- [Dataset excerpts]

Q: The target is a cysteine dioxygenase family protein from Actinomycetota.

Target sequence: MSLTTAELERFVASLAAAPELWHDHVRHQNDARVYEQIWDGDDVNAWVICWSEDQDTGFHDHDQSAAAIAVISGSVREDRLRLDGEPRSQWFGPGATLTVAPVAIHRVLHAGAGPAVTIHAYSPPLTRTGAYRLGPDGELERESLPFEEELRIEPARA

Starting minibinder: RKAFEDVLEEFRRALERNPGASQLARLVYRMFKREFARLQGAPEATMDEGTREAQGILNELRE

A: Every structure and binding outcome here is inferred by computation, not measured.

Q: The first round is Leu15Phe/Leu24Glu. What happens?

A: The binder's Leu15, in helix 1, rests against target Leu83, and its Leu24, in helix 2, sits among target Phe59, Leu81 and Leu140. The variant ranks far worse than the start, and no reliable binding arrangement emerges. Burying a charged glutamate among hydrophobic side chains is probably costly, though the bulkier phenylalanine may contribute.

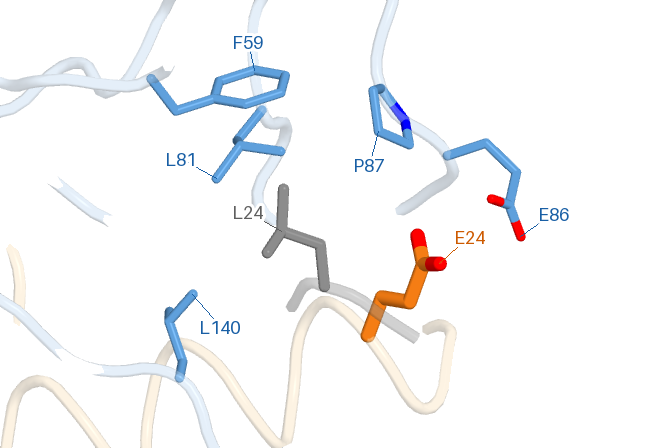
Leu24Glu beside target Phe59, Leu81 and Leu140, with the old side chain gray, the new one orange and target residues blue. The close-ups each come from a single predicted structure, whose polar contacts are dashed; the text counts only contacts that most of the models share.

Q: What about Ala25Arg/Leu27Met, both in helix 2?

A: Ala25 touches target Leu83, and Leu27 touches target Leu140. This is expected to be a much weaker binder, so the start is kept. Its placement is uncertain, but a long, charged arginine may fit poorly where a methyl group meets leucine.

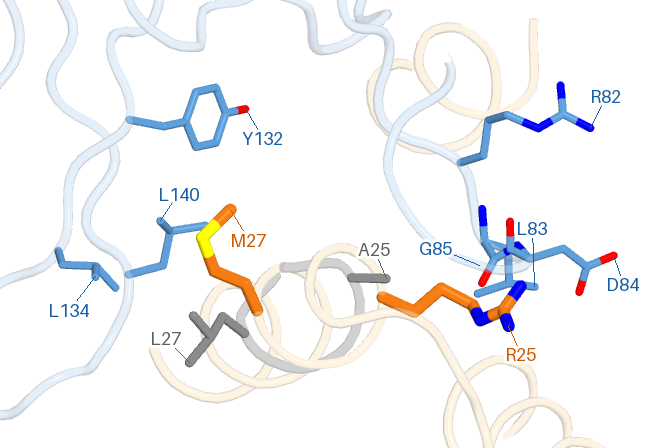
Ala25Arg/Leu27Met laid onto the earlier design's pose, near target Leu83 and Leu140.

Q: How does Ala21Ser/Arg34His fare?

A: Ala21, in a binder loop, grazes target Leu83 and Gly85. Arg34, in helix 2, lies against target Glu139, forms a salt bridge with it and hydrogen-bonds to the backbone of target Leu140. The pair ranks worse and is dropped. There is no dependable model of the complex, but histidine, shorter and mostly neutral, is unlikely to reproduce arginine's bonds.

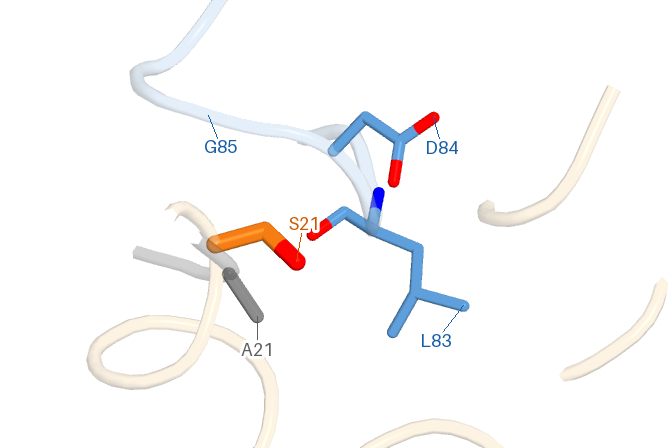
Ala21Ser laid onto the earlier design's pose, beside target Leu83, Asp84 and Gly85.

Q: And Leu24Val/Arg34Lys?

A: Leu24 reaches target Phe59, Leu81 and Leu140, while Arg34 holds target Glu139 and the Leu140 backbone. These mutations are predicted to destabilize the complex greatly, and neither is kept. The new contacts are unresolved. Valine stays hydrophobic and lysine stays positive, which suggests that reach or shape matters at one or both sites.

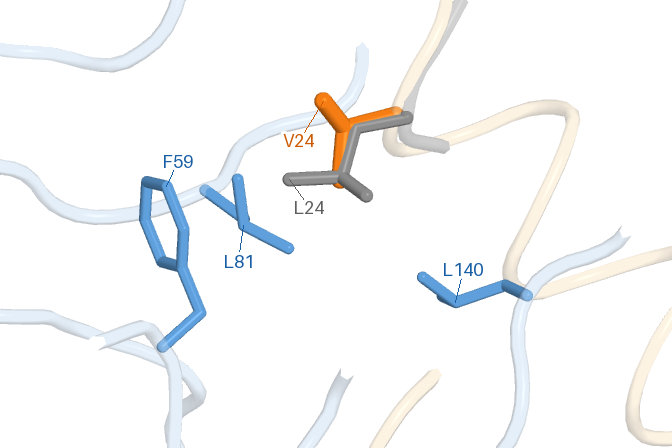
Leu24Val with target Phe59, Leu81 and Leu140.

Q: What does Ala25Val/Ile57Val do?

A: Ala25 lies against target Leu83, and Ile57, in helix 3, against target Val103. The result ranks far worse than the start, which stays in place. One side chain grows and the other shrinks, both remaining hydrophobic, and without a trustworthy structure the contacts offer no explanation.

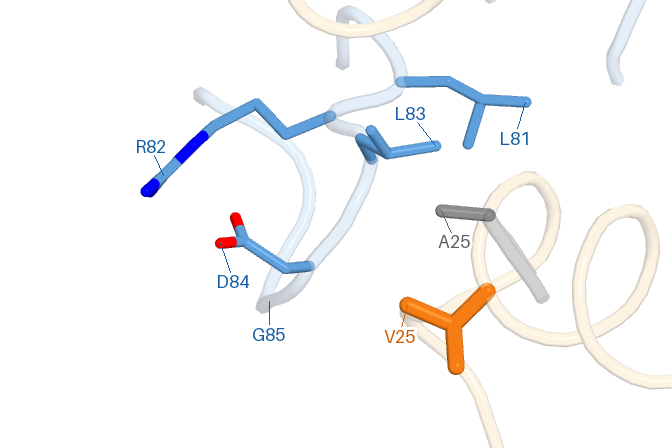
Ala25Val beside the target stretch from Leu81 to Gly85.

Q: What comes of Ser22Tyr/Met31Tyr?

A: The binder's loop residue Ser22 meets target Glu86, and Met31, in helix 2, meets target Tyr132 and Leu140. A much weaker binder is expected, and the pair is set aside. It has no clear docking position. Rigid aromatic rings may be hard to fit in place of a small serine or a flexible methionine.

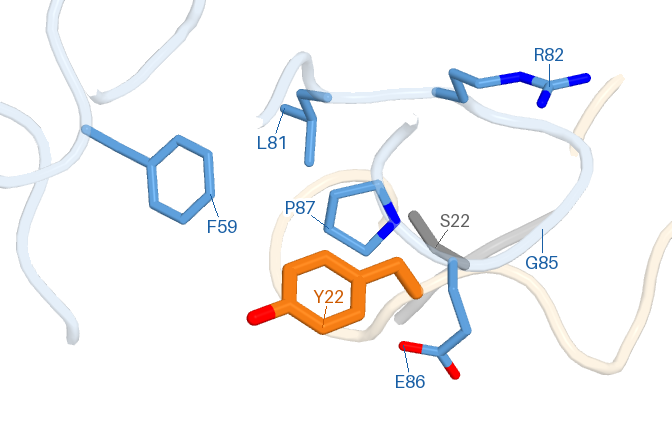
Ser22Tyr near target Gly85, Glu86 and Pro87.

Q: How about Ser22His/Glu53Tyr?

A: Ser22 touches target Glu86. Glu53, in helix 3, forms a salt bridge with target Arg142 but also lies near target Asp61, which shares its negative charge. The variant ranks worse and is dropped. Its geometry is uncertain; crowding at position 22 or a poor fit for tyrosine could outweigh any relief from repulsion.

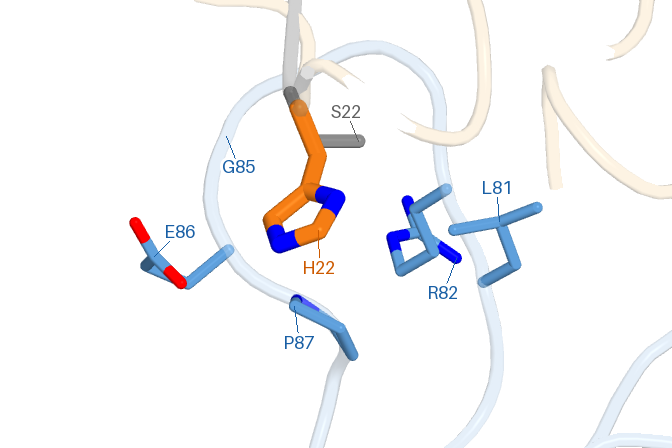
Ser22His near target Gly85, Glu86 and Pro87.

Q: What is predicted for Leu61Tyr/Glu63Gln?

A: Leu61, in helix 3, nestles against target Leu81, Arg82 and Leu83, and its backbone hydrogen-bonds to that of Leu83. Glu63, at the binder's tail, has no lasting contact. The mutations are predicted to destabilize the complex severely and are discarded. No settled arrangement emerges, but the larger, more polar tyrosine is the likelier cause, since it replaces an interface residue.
* * *
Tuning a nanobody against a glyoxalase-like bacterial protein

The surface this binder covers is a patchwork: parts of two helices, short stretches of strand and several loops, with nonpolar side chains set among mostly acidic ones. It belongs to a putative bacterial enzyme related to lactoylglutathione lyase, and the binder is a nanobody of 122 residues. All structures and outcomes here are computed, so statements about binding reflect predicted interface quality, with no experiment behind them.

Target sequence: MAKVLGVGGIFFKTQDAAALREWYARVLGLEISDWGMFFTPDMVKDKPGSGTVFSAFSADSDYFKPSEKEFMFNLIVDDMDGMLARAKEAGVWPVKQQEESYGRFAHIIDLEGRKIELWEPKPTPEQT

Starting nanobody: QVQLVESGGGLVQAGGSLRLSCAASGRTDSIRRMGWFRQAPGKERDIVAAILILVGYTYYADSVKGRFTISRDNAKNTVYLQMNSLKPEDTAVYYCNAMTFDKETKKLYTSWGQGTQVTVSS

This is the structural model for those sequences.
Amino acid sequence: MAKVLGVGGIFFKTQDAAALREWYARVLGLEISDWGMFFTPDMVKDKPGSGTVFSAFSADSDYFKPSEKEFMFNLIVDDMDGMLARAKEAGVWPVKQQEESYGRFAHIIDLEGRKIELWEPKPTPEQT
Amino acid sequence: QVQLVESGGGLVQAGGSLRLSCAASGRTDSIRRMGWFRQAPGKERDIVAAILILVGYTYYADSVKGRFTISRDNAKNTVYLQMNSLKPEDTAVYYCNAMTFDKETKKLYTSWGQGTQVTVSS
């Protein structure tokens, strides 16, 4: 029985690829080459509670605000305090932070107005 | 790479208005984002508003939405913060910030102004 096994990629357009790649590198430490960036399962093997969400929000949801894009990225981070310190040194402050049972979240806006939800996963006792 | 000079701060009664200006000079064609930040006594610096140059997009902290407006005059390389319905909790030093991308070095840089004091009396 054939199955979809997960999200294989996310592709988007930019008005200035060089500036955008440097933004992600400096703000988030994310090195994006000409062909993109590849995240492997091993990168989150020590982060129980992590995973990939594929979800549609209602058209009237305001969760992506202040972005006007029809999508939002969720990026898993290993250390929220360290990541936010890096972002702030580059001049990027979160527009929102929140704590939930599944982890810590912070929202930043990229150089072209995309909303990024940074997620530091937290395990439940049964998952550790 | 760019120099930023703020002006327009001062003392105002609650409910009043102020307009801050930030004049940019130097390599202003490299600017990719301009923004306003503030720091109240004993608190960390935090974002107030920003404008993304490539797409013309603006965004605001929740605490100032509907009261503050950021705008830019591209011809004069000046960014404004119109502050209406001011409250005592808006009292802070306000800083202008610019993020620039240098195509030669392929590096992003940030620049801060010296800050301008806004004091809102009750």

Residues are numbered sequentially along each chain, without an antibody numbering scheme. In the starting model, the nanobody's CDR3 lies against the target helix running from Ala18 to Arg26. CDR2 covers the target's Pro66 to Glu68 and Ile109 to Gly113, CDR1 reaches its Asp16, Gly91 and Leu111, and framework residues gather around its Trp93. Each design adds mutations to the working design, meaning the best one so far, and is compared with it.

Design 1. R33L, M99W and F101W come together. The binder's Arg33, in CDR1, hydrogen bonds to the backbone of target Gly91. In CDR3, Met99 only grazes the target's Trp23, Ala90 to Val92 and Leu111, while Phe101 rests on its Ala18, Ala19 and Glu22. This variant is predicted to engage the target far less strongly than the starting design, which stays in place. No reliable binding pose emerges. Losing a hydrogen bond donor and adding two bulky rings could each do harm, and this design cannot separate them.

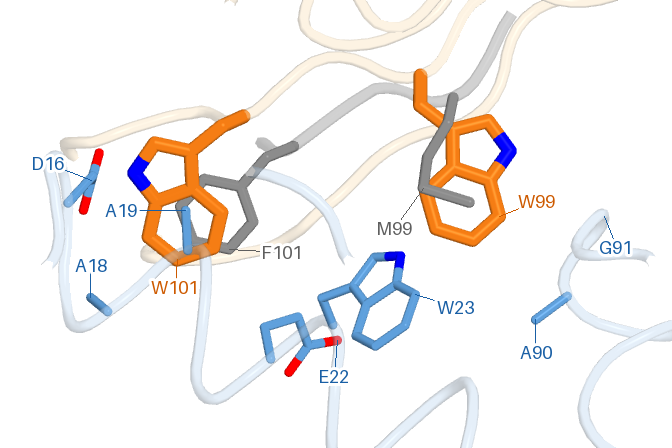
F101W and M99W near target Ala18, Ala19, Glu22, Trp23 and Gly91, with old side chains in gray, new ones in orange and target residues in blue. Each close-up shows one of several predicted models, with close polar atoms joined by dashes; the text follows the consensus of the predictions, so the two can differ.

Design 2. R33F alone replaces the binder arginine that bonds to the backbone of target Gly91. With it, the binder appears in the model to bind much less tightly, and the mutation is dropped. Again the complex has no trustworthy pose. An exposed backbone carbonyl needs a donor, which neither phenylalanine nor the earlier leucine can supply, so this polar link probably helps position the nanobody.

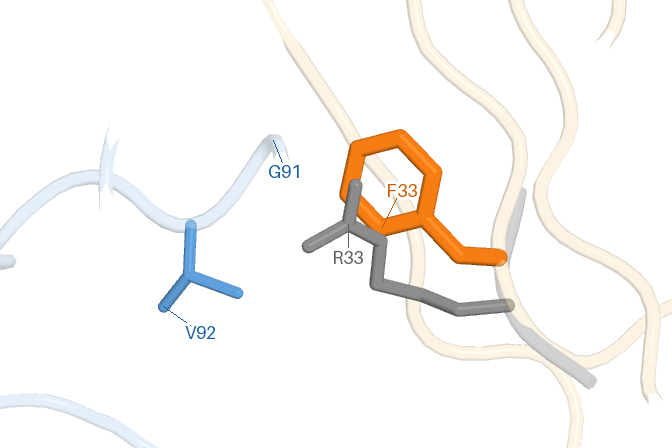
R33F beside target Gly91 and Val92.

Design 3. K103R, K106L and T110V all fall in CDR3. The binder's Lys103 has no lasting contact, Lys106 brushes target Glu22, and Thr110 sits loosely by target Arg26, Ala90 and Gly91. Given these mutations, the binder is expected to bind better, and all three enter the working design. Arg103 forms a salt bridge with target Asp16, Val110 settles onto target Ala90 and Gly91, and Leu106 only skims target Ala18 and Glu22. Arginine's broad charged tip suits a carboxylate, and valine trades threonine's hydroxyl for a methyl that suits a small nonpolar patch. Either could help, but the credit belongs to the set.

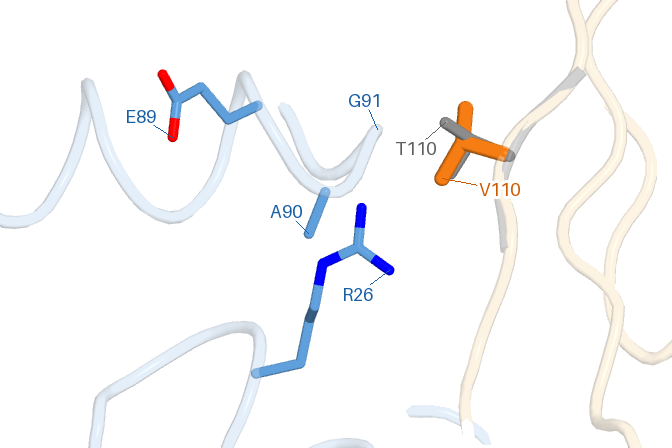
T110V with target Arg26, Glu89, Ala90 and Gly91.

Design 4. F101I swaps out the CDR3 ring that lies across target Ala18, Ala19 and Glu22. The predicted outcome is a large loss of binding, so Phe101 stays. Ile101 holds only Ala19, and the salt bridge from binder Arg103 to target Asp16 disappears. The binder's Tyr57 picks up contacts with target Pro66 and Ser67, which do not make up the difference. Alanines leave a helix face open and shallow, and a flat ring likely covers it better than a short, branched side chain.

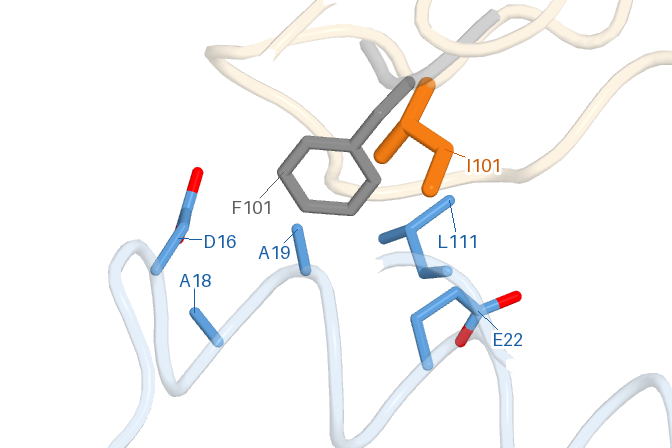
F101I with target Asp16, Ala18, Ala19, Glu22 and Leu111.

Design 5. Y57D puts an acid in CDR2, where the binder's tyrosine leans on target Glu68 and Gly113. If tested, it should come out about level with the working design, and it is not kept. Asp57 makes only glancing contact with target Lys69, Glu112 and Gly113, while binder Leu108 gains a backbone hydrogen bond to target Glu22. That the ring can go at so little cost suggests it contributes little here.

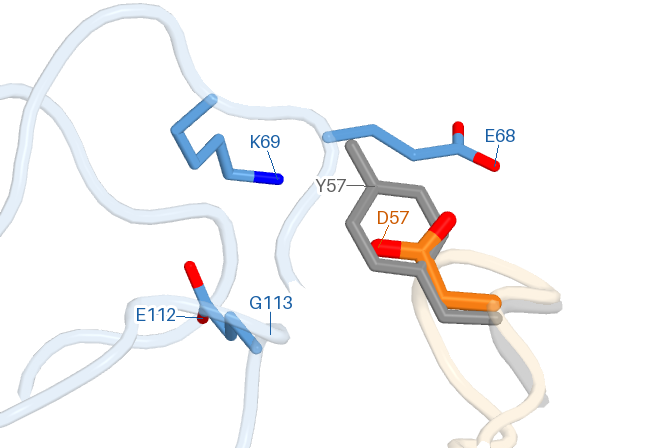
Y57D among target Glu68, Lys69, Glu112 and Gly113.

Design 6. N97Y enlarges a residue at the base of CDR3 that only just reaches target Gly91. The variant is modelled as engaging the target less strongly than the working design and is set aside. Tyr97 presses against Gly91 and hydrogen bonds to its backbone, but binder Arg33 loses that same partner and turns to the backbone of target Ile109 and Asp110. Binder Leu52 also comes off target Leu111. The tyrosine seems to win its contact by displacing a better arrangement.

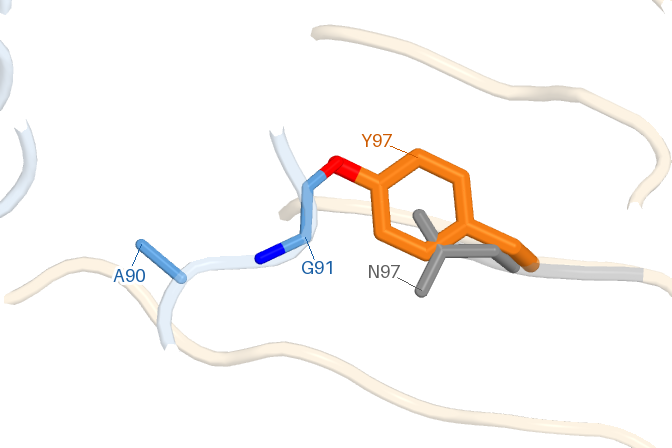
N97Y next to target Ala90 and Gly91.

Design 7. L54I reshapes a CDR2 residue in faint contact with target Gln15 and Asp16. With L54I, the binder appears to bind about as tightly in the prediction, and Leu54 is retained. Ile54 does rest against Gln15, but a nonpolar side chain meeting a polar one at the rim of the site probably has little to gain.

- [Task directions] Output exactly the stretch of the listing that begins at the line containing "Q: The target" and ends at the line containing "Leu24Val with target Phe59, Leu81 and Leu140.", both kept. Omit pictures and everything else.

- [Written answer]
Q: The target is a cysteine dioxygenase family protein from Actinomycetota.

Target sequence: MSLTTAELERFVASLAAAPELWHDHVRHQNDARVYEQIWDGDDVNAWVICWSEDQDTGFHDHDQSAAAIAVISGSVREDRLRLDGEPRSQWFGPGATLTVAPVAIHRVLHAGAGPAVTIHAYSPPLTRTGAYRLGPDGELERESLPFEEELRIEPARA

Starting minibinder: RKAFEDVLEEFRRALERNPGASQLARLVYRMFKREFARLQGAPEATMDEGTREAQGILNELRE

A: Every structure and binding outcome here is inferred by computation, not measured.

Q: The first round is Leu15Phe/Leu24Glu. What happens?

A: The binder's Leu15, in helix 1, rests against target Leu83, and its Leu24, in helix 2, sits among target Phe59, Leu81 and Leu140. The variant ranks far worse than the start, and no reliable binding arrangement emerges. Burying a charged glutamate among hydrophobic side chains is probably costly, though the bulkier phenylalanine may contribute.

Leu24Glu beside target Phe59, Leu81 and Leu140, with the old side chain gray, the new one orange and target residues blue. The close-ups each come from a single predicted structure, whose polar contacts are dashed; the text counts only contacts that most of the models share.

Q: What about Ala25Arg/Leu27Met, both in helix 2?

A: Ala25 touches target Leu83, and Leu27 touches target Leu140. This is expected to be a much weaker binder, so the start is kept. Its placement is uncertain, but a long, charged arginine may fit poorly where a methyl group meets leucine.

Ala25Arg/Leu27Met laid onto the earlier design's pose, near target Leu83 and Leu140.

Q: How does Ala21Ser/Arg34His fare?

A: Ala21, in a binder loop, grazes target Leu83 and Gly85. Arg34, in helix 2, lies against target Glu139, forms a salt bridge with it and hydrogen-bonds to the backbone of target Leu140. The pair ranks worse and is dropped. There is no dependable model of the complex, but histidine, shorter and mostly neutral, is unlikely to reproduce arginine's bonds.

Ala21Ser laid onto the earlier design's pose, beside target Leu83, Asp84 and Gly85.

Q: And Leu24Val/Arg34Lys?

A: Leu24 reaches target Phe59, Leu81 and Leu140, while Arg34 holds target Glu139 and the Leu140 backbone. These mutations are predicted to destabilize the complex greatly, and neither is kept. The new contacts are unresolved. Valine stays hydrophobic and lysine stays positive, which suggests that reach or shape matters at one or both sites.

Leu24Val with target Phe59, Leu81 and Leu140.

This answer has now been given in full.